Authors Babu P. Mohan, Jay Bapaye, Syed Hamaad Rahman, Priyadarshini Loganathan, Arunkumar Muthusamy, Daryl Ramai, Suresh Ponnada, Saurabh Chandan, John Fang.


Background Esophageal food bolus and/or foreign body (FB) impaction is a common gastrointestinal emergency. This meta-analysis reports on the pooled outcomes of cap-assisted endoscopic removal of esophageal FB.

Methods We conducted a comprehensive search of several databases (inception to February 2022) to identify studies reporting on the use of a cap in the endoscopic treatment of esophageal FB ingestion. A random effects model was used to calculate the pooled odds ratio (OR) and mean difference (MD), and I2 values were used to assess the heterogeneity.

Results Six studies were analyzed that included 677 patients treated with cap-assisted and 694 with conventional endoscopy. The cap-assisted method demonstrated statistically significant superiority regarding technical success (pooled OR 7.1, 95% confidence interval [CI] 1.9-26.9; P=0.004), en bloc removal (pooled OR 26.6, 95%CI 17.6-40.2; P<0.001), as well as a significantly shorter procedure time (4.6 min, 95%CI -6.5 to -2.8; P<0.001), compared to conventional methods.
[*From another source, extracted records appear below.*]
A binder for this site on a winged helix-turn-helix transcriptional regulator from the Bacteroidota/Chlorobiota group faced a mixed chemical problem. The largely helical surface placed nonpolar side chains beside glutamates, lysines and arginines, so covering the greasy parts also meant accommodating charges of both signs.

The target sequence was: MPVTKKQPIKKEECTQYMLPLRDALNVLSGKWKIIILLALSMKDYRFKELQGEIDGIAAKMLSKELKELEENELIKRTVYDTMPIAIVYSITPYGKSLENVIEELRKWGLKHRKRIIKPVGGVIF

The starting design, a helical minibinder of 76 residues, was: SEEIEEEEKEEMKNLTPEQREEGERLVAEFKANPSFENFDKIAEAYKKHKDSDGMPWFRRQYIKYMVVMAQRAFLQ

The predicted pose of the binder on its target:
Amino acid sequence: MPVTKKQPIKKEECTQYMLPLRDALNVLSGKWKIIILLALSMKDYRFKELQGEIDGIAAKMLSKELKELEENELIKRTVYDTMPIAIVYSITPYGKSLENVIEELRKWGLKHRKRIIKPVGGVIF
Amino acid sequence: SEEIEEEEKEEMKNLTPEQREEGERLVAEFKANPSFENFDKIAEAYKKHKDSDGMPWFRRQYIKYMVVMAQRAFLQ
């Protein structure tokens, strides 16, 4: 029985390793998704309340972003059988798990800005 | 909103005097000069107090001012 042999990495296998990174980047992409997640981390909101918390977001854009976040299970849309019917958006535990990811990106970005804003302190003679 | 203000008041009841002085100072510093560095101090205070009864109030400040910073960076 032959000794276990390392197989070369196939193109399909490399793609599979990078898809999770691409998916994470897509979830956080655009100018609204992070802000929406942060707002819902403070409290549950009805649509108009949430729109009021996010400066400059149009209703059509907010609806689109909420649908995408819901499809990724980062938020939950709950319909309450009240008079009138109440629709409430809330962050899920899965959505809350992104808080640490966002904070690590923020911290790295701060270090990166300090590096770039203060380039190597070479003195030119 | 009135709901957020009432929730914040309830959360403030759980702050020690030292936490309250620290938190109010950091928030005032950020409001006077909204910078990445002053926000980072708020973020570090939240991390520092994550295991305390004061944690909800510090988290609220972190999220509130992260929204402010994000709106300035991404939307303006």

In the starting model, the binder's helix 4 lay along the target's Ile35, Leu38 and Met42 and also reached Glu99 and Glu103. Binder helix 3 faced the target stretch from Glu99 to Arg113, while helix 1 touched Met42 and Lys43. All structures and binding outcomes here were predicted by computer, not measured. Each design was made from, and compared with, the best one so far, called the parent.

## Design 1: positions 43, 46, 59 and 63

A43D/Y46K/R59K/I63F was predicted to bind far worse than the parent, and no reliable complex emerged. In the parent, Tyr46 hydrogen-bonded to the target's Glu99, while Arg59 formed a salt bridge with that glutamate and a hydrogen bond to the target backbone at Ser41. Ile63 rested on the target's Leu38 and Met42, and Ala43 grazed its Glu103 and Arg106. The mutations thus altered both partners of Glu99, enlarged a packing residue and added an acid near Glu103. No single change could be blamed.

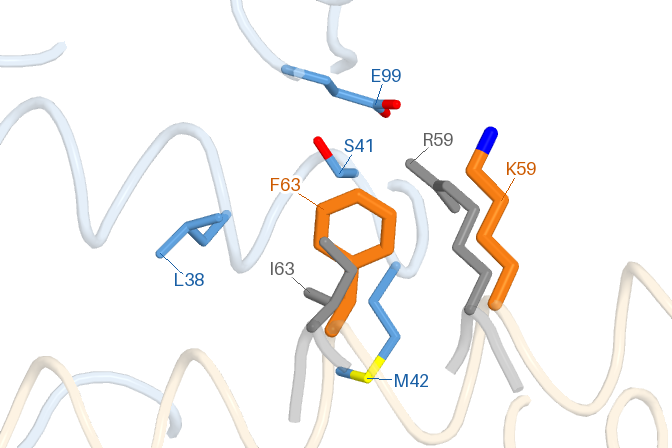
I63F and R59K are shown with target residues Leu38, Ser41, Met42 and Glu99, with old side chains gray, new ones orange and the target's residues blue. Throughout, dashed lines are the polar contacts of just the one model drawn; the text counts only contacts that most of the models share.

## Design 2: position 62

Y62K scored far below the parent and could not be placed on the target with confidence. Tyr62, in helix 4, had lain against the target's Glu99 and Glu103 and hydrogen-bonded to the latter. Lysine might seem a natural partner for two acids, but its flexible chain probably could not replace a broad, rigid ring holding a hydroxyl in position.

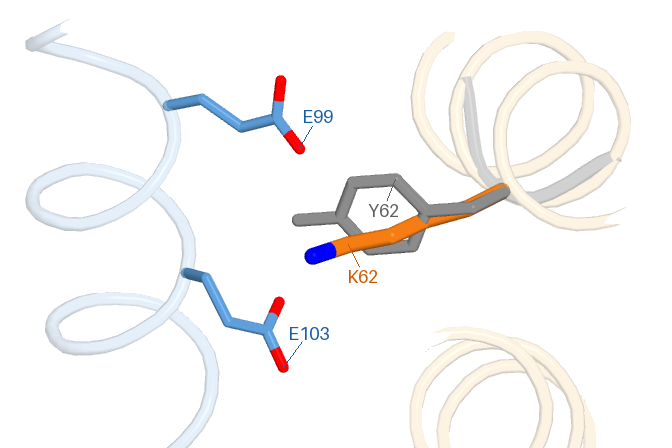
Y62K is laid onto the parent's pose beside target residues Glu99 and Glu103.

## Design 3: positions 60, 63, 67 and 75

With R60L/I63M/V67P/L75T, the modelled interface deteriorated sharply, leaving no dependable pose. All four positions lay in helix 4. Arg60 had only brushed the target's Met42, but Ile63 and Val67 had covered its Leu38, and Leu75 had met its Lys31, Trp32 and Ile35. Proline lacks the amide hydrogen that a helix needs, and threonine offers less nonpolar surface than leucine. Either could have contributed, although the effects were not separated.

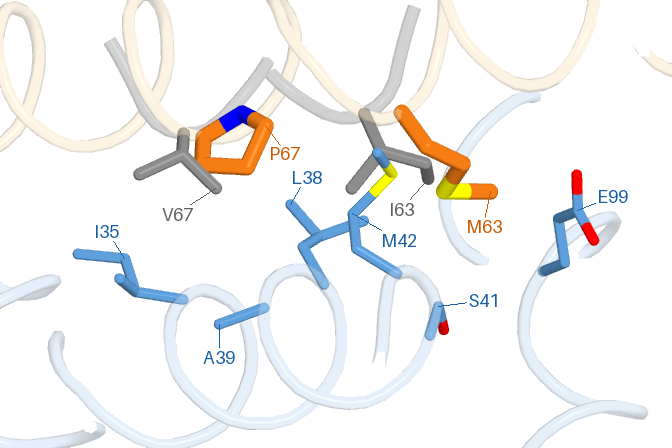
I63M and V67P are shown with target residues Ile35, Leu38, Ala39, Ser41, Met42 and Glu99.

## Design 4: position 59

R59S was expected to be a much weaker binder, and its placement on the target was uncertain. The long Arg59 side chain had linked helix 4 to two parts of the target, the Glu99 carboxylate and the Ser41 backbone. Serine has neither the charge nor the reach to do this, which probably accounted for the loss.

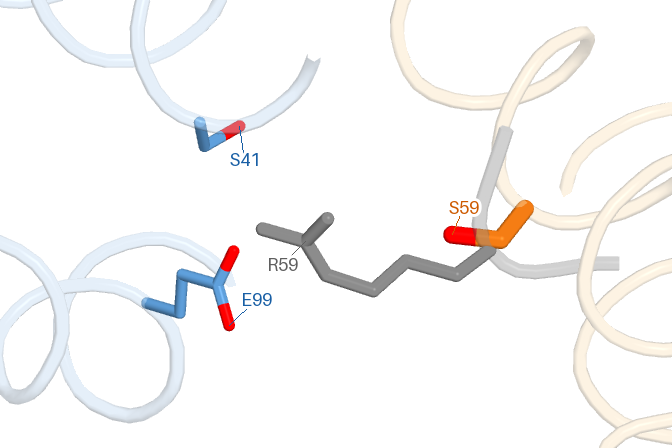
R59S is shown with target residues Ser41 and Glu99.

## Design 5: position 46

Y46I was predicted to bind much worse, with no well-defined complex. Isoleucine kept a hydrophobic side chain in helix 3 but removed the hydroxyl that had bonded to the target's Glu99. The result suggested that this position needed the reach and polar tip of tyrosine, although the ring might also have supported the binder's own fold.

Better technical success was achieved with the cap-assisted method performed under anesthesia (OR 8.7, 95%CI 1.6-47.7; P=0.01); however, a shorter procedure time was noted for the cap-assisted method without anesthesia (MD -1.5, 95%CI -2.7 to -0.4; P=0.01). Pooled adverse events were comparable. Pooled OR for mucosal tear was significantly lower with cap in food bolus impaction (OR 0.07, 95%CI 0.01-0.38; P=0.02).

Conclusion Cap-assisted endoscopic removal of esophageal FB is associated with better technical success and en bloc removal, and a shorter procedure time compared to conventional methods, with comparable adverse events.